-- SOURCE DATA --
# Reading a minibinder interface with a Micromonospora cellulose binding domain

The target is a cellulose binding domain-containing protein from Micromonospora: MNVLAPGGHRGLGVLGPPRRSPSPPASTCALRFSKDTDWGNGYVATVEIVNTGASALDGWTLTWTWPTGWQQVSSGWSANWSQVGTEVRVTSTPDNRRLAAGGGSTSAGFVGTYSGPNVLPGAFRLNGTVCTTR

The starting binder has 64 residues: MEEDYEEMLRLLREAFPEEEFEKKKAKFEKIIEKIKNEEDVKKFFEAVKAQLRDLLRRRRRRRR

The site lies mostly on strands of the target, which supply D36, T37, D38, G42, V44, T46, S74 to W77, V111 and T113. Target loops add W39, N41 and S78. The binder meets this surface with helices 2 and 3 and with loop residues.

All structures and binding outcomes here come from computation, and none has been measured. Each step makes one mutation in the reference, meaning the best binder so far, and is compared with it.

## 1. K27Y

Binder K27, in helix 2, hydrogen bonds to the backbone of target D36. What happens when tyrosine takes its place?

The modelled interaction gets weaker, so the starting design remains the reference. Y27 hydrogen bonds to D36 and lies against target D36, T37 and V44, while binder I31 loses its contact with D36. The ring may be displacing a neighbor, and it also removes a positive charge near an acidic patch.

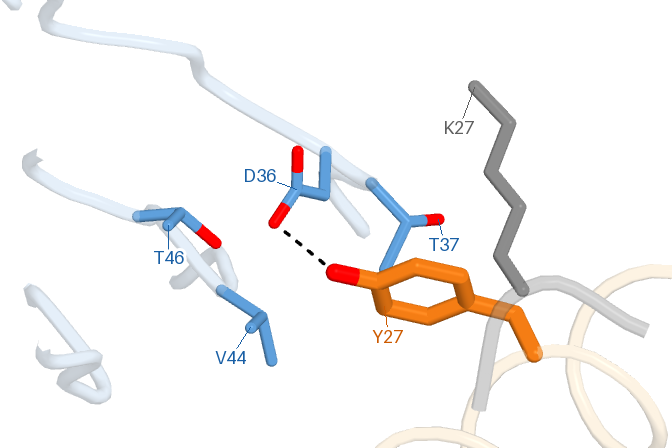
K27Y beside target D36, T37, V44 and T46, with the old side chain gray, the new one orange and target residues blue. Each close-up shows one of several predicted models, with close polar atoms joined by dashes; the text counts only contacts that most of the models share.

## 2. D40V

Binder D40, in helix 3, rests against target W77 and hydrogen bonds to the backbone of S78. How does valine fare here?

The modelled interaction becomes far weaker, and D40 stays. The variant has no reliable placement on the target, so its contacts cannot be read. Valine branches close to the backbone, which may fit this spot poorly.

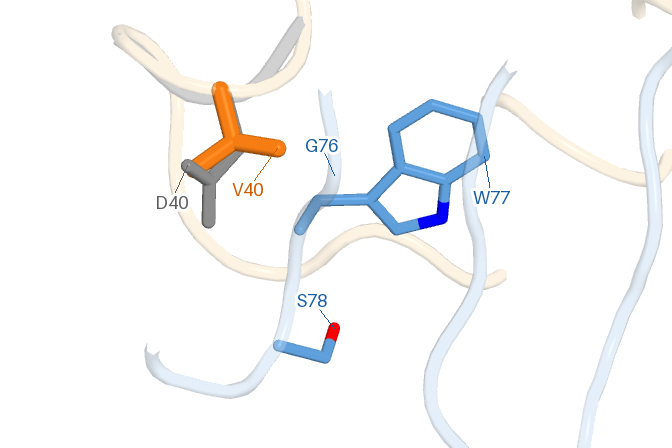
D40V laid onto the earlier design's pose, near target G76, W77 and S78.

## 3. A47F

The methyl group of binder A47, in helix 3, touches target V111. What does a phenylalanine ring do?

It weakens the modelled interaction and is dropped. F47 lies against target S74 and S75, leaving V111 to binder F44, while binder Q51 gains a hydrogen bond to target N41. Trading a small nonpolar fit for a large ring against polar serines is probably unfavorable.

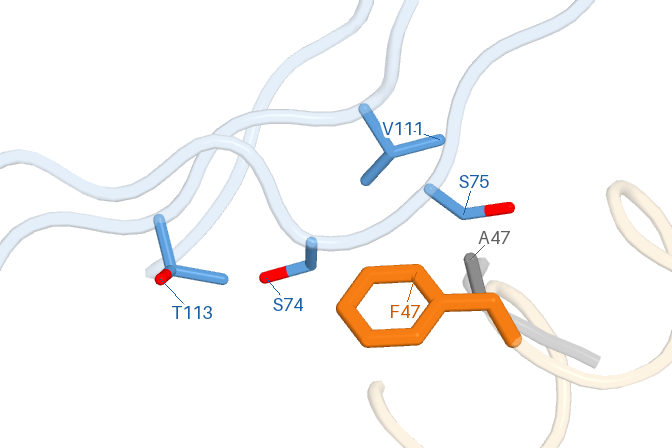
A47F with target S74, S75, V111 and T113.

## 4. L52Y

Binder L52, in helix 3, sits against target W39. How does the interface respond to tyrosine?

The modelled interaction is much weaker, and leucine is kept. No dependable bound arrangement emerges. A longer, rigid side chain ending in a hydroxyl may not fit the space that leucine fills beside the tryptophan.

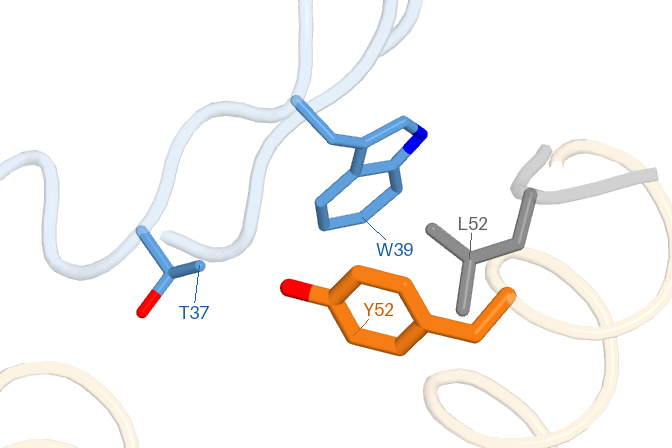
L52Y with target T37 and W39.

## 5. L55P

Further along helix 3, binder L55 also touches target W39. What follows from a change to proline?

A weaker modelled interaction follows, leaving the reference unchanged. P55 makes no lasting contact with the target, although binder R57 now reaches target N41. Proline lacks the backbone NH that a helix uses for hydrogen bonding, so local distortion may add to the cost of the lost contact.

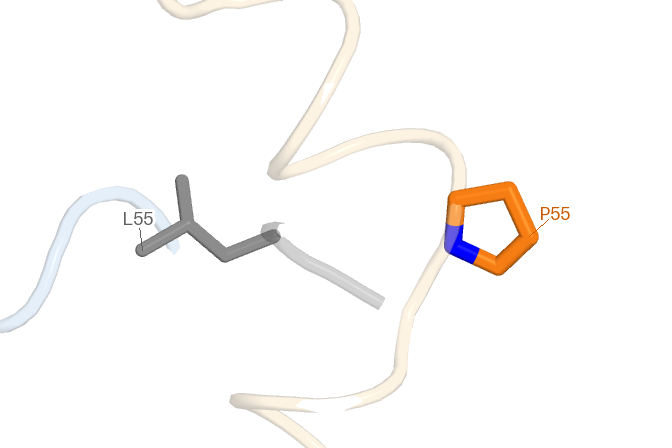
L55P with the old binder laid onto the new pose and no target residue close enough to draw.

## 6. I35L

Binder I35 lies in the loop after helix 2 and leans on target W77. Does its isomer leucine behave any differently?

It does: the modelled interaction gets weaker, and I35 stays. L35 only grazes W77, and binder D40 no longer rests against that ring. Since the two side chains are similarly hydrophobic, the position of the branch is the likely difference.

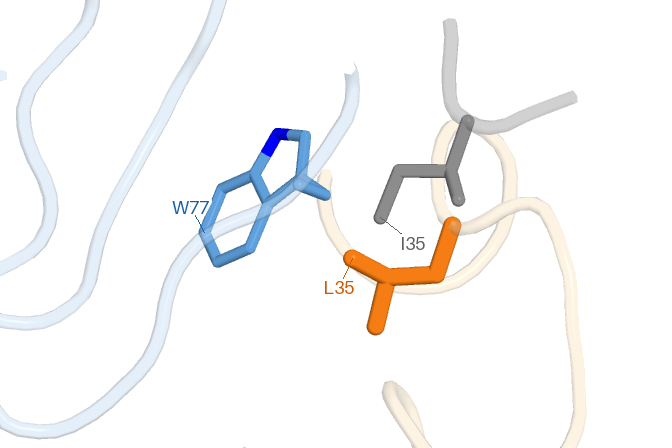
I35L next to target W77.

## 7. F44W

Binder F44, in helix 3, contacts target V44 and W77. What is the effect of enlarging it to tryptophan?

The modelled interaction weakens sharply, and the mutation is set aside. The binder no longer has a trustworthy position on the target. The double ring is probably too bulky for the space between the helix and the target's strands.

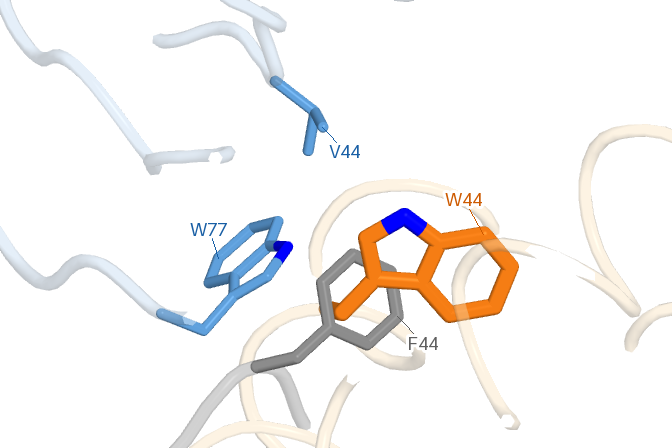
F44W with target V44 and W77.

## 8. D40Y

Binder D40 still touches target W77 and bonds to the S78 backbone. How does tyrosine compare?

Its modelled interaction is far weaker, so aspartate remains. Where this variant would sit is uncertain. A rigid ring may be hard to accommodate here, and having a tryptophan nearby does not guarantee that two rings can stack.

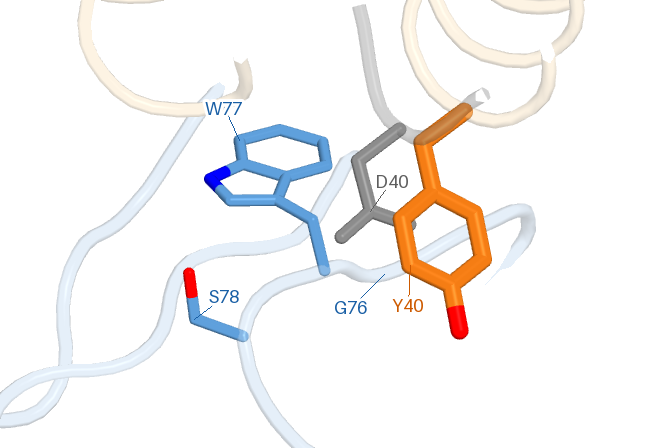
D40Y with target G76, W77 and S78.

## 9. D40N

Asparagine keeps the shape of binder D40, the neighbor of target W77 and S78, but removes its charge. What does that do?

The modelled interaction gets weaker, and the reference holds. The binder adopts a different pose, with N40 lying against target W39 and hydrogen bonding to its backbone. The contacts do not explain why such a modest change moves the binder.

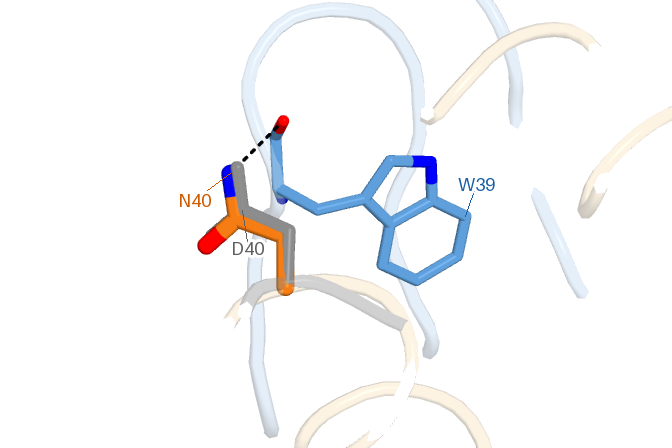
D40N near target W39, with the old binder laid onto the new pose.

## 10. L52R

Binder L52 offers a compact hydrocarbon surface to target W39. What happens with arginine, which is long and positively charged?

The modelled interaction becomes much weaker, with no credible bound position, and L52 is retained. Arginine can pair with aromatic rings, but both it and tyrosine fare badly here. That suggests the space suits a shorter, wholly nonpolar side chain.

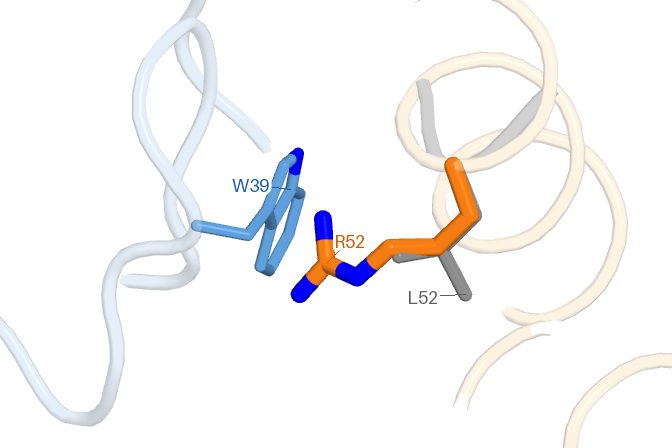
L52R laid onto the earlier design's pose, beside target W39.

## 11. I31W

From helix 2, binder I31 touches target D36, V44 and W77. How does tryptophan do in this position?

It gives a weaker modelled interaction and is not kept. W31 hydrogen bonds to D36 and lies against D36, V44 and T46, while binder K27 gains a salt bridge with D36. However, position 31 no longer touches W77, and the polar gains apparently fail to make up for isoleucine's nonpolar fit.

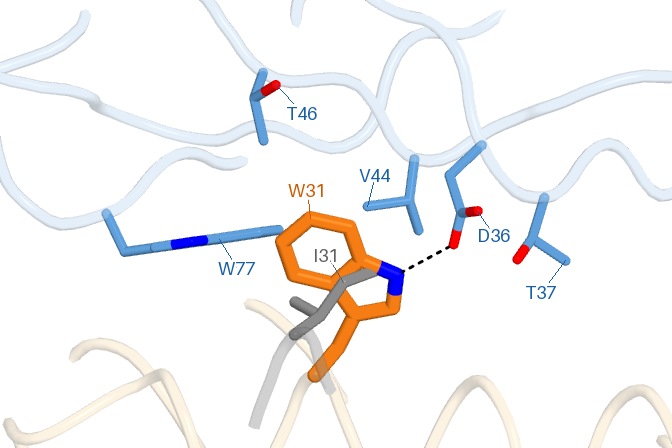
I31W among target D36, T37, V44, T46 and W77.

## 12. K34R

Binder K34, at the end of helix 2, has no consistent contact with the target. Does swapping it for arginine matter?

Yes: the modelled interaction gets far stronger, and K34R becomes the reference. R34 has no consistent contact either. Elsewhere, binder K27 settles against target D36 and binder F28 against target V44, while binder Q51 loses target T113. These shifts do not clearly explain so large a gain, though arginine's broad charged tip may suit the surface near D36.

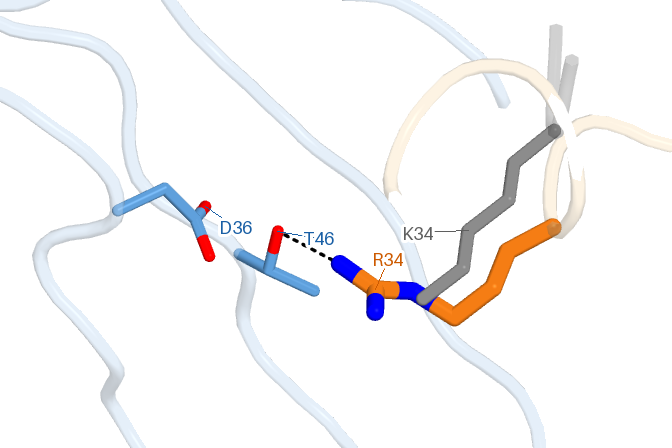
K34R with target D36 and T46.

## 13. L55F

-- PROBLEM DETAILS --
The answer must be an exact transcription of the lines from the one containing "D40Y with target G76, W77 and S78." through the last line of the records above, both included, with no pictures.

-- RESPONSE --
D40Y with target G76, W77 and S78.

## 9. D40N

Asparagine keeps the shape of binder D40, the neighbor of target W77 and S78, but removes its charge. What does that do?

The modelled interaction gets weaker, and the reference holds. The binder adopts a different pose, with N40 lying against target W39 and hydrogen bonding to its backbone. The contacts do not explain why such a modest change moves the binder.

D40N near target W39, with the old binder laid onto the new pose.

## 10. L52R

Binder L52 offers a compact hydrocarbon surface to target W39. What happens with arginine, which is long and positively charged?

The modelled interaction becomes much weaker, with no credible bound position, and L52 is retained. Arginine can pair with aromatic rings, but both it and tyrosine fare badly here. That suggests the space suits a shorter, wholly nonpolar side chain.

L52R laid onto the earlier design's pose, beside target W39.

## 11. I31W

From helix 2, binder I31 touches target D36, V44 and W77. How does tryptophan do in this position?

It gives a weaker modelled interaction and is not kept. W31 hydrogen bonds to D36 and lies against D36, V44 and T46, while binder K27 gains a salt bridge with D36. However, position 31 no longer touches W77, and the polar gains apparently fail to make up for isoleucine's nonpolar fit.

I31W among target D36, T37, V44, T46 and W77.

## 12. K34R

Binder K34, at the end of helix 2, has no consistent contact with the target. Does swapping it for arginine matter?

Yes: the modelled interaction gets far stronger, and K34R becomes the reference. R34 has no consistent contact either. Elsewhere, binder K27 settles against target D36 and binder F28 against target V44, while binder Q51 loses target T113. These shifts do not clearly explain so large a gain, though arginine's broad charged tip may suit the surface near D36.

K34R with target D36 and T46.

## 13. L55F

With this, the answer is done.